The proposed EU e-Privacy regulation, which will repeal EU e-Privacy Directive (Directive 2002/58/EC), sets a specific privacy framework for electronic communications, including machine-to-machine communications and IoT. The regulation will impose consent and confidentiality requirements in electronic communications data, even stricter than under GDPR in some aspects, exasperating the existing privacy considerations the IoT raises.

In the US, the Internet of Things Cybersecurity Improvement Act 2020 sets out the minimum cybersecurity standards for IoT devices owned and controlled by the federal government. While the applicability of the Act does not extend to consumer IoT devices, the law might have a broader impact on consumers if the standards set by the Act are also adopted in the IoT consumer market.

Another important piece of legislation on the topic is California’s IoT Cybersecurity Act SB-327, which is known to be the first IoT-specific cybersecurity act passed by a U.S. state. The law requires manufacturers of IoT devices to equip such devices with reasonable security measures that protect the device and the processed data from unauthorized activities. Notably, the legislation does not confer a right of private action upon those who suffer loss or damage as a result of a breach of the law. Instead, enforcement power is given to certain law enforcement agencies.

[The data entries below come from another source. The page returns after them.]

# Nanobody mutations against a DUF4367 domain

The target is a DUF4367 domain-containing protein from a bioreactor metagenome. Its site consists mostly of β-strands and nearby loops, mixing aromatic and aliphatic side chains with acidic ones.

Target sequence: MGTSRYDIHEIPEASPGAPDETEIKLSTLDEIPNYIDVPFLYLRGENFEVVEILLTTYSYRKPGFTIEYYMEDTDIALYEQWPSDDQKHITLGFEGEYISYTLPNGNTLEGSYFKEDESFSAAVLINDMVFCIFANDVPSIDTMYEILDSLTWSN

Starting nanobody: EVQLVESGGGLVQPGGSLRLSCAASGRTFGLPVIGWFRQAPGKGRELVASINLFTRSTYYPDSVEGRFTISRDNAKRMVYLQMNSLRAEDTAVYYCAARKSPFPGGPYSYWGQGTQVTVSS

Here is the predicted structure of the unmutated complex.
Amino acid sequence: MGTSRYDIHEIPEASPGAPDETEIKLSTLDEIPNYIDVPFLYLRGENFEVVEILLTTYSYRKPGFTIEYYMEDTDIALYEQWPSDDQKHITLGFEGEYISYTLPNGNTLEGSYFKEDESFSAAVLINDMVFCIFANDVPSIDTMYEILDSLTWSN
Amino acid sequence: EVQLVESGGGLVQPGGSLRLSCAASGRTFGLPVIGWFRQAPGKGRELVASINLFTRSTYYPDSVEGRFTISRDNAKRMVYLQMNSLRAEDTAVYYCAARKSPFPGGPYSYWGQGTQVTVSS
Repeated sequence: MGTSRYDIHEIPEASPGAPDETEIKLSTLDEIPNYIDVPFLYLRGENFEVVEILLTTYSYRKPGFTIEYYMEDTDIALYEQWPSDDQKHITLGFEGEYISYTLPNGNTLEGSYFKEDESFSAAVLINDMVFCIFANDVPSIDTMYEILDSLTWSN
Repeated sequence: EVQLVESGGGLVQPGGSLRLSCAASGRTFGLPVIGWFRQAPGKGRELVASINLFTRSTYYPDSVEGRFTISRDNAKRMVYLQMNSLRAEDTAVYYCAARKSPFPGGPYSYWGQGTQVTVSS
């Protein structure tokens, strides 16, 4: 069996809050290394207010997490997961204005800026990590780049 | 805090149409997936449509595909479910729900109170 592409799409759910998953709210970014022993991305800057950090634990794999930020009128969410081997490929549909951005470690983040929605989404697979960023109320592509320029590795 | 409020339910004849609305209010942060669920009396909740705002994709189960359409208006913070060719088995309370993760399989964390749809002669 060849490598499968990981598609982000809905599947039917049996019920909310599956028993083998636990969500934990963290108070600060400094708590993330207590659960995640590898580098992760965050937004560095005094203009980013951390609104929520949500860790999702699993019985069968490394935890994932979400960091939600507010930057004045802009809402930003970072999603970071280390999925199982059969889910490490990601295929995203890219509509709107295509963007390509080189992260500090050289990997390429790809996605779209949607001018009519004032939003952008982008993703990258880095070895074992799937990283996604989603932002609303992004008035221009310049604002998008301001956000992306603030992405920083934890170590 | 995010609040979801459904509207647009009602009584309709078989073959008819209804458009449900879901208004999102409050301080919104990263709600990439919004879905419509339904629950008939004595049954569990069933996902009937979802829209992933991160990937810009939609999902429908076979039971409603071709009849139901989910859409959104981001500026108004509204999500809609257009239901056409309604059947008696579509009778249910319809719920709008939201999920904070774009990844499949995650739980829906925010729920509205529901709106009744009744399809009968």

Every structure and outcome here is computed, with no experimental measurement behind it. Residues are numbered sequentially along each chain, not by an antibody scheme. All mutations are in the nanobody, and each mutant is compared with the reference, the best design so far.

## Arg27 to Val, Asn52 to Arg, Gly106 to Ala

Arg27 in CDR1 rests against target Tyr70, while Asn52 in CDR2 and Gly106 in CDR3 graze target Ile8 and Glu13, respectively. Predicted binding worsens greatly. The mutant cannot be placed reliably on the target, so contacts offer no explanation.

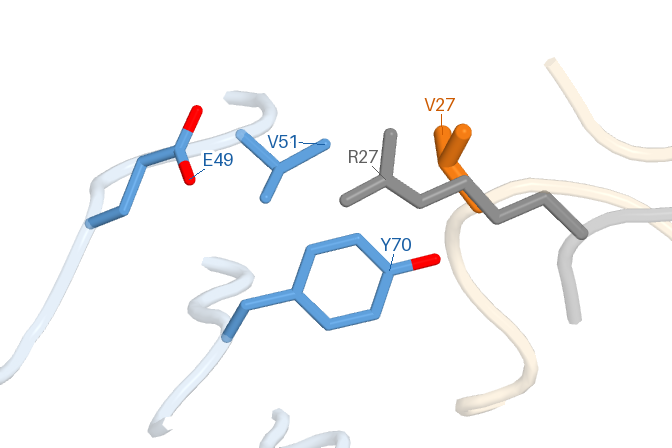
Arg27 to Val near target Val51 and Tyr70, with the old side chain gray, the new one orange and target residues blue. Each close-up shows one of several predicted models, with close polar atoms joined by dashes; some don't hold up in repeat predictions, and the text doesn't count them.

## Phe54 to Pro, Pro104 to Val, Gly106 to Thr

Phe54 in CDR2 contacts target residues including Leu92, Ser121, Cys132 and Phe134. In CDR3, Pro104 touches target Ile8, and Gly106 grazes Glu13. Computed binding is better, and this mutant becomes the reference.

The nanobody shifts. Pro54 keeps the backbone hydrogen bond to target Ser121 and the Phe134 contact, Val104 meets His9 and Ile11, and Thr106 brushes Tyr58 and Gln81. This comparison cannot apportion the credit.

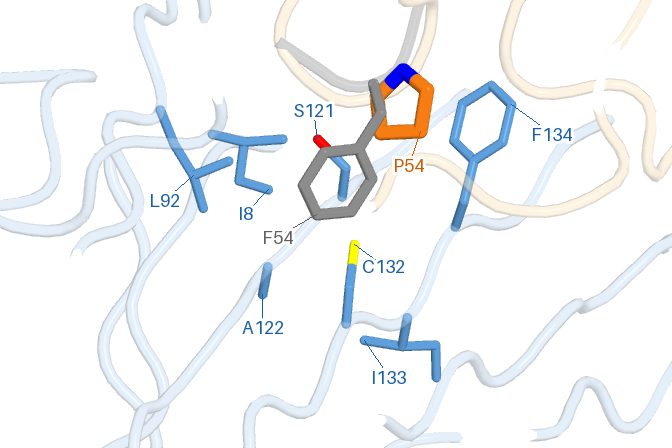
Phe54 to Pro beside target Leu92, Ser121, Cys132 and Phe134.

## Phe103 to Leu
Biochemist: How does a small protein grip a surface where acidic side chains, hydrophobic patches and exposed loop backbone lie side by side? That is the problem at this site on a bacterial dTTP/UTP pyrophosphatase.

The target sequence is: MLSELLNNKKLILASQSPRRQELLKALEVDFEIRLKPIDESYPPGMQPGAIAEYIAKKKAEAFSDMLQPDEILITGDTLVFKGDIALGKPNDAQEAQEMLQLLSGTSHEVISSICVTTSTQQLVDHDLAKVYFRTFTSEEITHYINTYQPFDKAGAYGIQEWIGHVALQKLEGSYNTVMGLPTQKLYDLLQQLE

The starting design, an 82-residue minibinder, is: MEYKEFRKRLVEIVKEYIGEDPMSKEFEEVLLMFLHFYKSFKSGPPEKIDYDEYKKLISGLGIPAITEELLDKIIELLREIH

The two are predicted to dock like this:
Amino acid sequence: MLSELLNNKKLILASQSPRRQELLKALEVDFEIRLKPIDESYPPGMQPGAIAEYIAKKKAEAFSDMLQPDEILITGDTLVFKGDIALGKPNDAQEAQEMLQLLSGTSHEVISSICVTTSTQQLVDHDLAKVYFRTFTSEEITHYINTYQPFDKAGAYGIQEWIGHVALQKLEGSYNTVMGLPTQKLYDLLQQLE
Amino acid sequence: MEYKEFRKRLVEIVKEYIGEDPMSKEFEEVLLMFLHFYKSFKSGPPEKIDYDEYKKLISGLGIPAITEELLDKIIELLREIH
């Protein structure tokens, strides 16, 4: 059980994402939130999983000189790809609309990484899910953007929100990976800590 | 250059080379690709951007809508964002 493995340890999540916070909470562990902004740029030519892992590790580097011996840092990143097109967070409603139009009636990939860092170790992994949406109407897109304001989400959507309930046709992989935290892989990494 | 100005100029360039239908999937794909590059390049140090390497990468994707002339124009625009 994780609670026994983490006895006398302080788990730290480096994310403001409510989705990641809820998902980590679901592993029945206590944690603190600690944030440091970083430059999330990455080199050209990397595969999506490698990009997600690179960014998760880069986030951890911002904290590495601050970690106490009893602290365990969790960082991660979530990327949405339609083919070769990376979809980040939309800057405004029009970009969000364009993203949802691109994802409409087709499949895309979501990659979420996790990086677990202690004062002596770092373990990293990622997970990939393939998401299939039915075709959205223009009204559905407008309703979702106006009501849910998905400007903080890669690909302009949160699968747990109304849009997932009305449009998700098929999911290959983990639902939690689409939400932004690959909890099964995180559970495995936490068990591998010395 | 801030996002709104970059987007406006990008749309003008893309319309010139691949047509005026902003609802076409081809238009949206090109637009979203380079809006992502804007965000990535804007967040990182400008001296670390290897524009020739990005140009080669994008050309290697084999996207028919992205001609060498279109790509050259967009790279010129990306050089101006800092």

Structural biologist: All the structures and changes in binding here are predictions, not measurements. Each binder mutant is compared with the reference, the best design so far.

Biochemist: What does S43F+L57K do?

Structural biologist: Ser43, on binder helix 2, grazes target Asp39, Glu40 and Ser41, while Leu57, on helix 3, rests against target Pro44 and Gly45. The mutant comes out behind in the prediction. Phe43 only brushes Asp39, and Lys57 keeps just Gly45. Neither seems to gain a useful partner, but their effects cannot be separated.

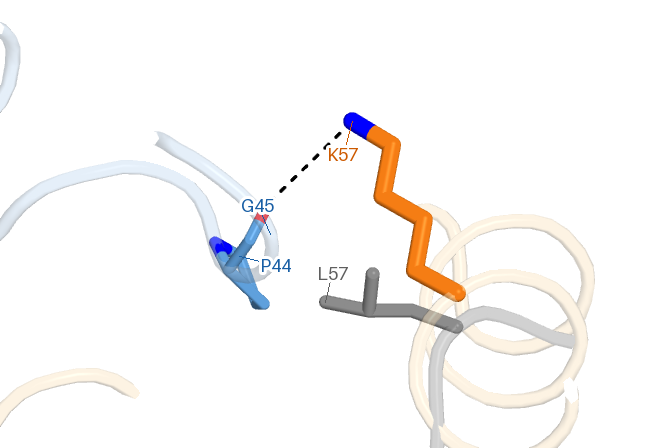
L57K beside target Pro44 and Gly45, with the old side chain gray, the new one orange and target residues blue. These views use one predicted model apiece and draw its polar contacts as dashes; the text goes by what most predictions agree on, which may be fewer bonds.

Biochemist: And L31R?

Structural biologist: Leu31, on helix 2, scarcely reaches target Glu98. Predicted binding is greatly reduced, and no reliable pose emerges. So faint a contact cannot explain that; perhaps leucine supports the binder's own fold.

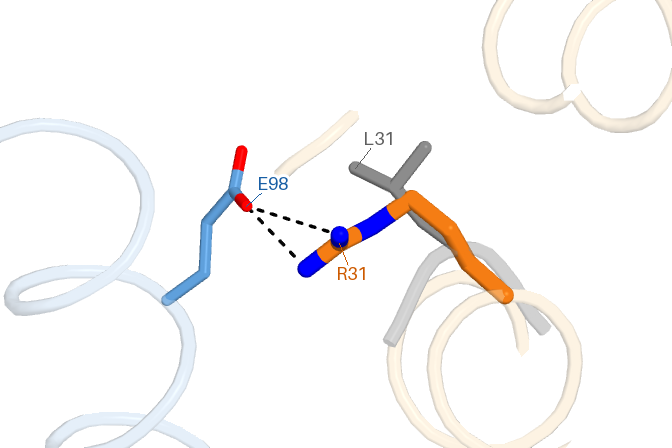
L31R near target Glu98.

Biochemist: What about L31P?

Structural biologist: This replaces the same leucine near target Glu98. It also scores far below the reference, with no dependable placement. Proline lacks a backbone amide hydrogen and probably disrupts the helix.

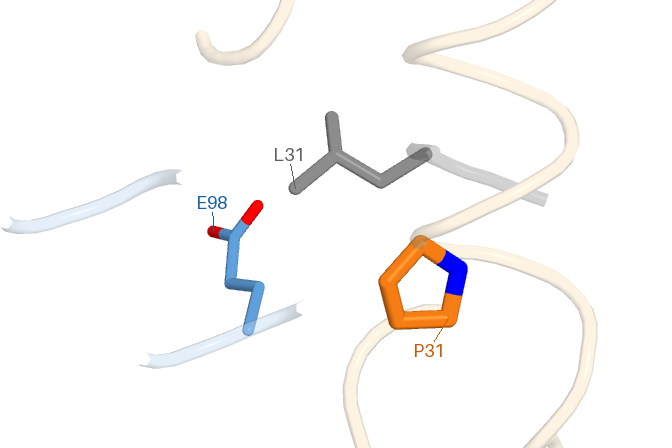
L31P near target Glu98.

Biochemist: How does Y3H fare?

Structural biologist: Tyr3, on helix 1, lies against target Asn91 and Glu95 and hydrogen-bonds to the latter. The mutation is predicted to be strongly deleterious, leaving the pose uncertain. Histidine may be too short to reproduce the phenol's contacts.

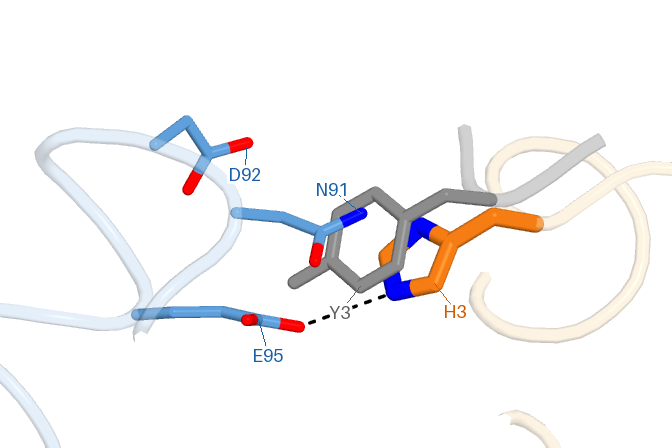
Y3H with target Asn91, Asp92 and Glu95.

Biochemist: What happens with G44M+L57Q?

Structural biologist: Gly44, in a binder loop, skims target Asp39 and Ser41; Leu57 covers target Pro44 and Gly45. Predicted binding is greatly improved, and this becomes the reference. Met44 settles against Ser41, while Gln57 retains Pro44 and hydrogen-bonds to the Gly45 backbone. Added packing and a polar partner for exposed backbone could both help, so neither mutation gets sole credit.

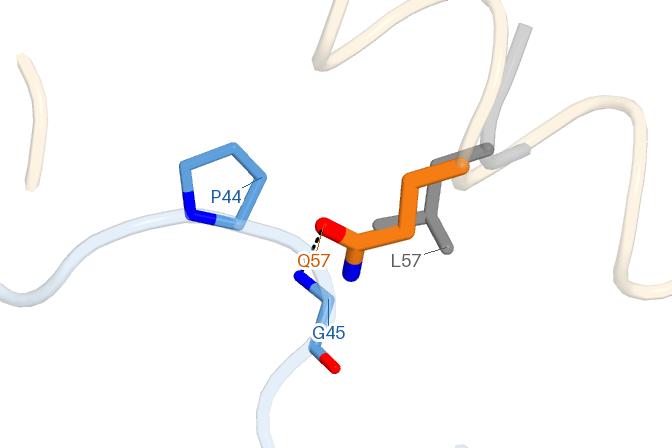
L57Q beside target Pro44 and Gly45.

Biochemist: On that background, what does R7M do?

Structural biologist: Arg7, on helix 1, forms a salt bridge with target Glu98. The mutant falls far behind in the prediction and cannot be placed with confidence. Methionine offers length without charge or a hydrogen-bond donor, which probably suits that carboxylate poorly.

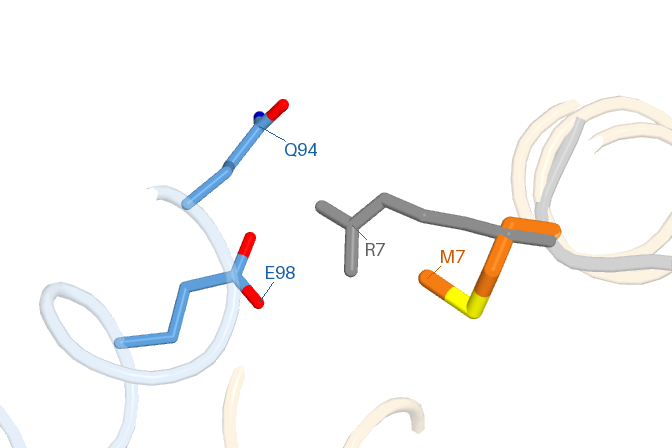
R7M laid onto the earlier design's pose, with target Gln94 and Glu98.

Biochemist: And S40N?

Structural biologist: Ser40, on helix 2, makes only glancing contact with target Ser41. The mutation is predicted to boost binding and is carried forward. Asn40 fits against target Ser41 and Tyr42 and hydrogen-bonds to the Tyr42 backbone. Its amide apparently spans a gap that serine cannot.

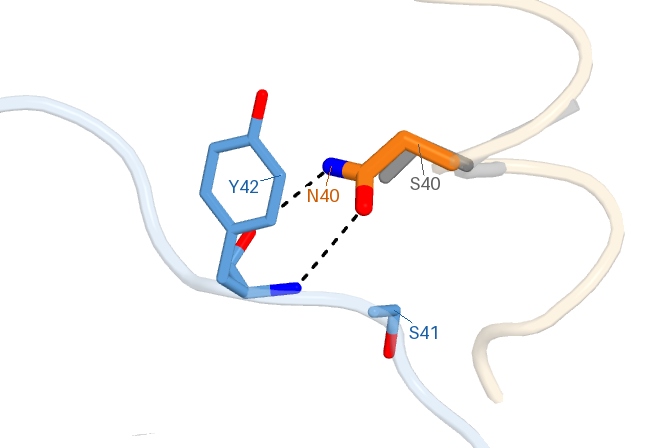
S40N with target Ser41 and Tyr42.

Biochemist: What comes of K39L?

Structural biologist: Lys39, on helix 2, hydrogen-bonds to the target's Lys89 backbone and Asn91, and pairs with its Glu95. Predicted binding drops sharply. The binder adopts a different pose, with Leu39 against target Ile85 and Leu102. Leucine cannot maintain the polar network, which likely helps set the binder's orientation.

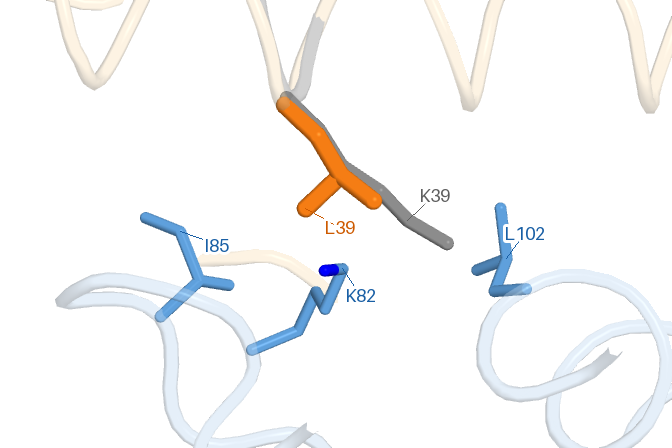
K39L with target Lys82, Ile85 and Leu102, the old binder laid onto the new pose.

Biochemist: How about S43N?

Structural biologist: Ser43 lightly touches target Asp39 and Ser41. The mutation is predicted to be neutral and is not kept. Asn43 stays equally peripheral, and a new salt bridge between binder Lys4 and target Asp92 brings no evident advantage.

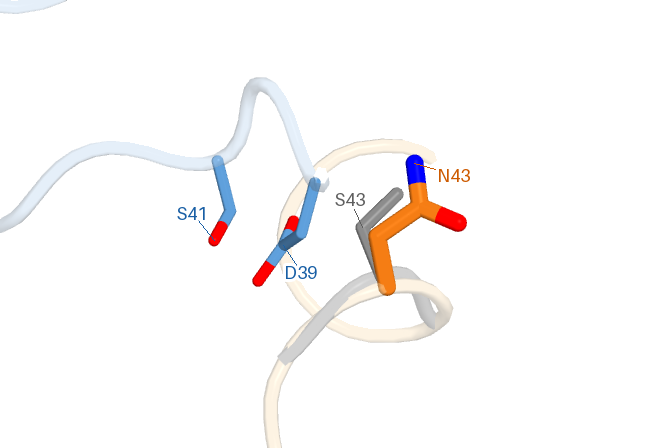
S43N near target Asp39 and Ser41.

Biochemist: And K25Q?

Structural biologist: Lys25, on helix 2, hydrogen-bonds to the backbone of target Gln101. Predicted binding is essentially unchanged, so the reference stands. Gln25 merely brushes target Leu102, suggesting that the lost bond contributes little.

UAE’s new Internet of Things Regulatory Policy, which aims to ensure the development of IoT services in the country, is another important example of the existing IoT regulations. As technology becomes more ingrained in our lives, more countries are expected to introduce IoT-specific regulations.

Conclusion

The creation of safer and more reliable IoT ecosystems requires certain steps to be taken by public authorities and other stakeholders. Data protection, privacy and security are better ensured when they are considered from the beginning. It is therefore important to integrate these measures into the IoT technology starting from the development process. Increasing consumer awareness in relation to the operation of IoT systems and entailing risks is also crucial to improve transparency and guarantee an informed consent procedure. Finally, the adoption of a consistent set of international standards specific to the IoT would help a well-defined regulatory environment to be formed which alleviates risks associated with the technology.